(Records drawn from a dataset)

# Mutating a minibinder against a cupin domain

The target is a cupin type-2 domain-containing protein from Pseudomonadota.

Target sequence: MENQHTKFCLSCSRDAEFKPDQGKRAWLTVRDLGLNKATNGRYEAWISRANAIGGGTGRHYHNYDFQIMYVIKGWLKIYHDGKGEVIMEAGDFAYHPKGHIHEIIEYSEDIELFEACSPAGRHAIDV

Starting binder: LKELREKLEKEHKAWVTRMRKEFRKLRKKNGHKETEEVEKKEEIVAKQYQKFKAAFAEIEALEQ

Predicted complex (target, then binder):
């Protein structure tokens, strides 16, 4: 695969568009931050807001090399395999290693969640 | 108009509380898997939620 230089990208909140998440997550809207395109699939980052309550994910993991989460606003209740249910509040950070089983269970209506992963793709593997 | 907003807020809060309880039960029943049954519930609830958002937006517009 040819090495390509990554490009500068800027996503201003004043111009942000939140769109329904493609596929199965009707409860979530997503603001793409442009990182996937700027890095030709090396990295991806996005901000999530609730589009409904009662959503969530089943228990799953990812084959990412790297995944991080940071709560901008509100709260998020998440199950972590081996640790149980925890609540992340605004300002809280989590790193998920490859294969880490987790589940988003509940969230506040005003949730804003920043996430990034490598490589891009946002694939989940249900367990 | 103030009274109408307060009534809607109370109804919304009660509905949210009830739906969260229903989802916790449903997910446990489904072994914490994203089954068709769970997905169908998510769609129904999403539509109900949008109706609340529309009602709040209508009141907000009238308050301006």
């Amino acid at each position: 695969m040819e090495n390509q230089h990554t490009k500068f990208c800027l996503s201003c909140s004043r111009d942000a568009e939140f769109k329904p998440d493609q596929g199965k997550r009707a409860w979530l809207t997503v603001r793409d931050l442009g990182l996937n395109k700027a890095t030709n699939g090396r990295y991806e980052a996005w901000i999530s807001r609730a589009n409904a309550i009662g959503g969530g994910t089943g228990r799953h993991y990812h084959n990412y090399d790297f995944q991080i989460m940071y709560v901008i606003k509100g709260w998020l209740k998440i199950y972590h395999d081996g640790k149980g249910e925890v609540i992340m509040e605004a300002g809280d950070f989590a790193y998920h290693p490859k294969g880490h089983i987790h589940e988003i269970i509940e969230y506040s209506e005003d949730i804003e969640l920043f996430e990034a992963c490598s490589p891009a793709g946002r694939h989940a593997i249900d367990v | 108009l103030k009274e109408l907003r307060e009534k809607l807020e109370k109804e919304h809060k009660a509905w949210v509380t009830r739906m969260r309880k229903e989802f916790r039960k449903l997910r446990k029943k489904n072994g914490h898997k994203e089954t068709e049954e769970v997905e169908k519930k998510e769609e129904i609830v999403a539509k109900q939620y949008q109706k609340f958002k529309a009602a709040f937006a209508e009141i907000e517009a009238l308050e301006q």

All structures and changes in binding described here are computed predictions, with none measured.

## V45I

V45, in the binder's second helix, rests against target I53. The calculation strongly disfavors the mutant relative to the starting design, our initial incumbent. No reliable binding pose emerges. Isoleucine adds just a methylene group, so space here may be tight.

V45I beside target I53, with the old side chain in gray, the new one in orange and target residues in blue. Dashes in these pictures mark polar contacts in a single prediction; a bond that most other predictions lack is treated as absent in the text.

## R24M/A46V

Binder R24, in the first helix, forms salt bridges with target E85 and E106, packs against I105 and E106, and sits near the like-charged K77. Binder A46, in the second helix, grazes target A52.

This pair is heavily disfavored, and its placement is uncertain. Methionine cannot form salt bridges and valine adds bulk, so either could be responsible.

[ASSIGNMENT]:
Repeat exactly the lines above, starting with the first line of the records and finishing with the line holding "Predicted complex (target, then". Add no other line.

[SOLUTION FOR THIS EXERCISE]:
# Mutating a minibinder against a cupin domain

The target is a cupin type-2 domain-containing protein from Pseudomonadota.

Target sequence: MENQHTKFCLSCSRDAEFKPDQGKRAWLTVRDLGLNKATNGRYEAWISRANAIGGGTGRHYHNYDFQIMYVIKGWLKIYHDGKGEVIMEAGDFAYHPKGHIHEIIEYSEDIELFEACSPAGRHAIDV

Starting binder: LKELREKLEKEHKAWVTRMRKEFRKLRKKNGHKETEEVEKKEEIVAKQYQKFKAAFAEIEALEQ

Predicted complex (target, then binder):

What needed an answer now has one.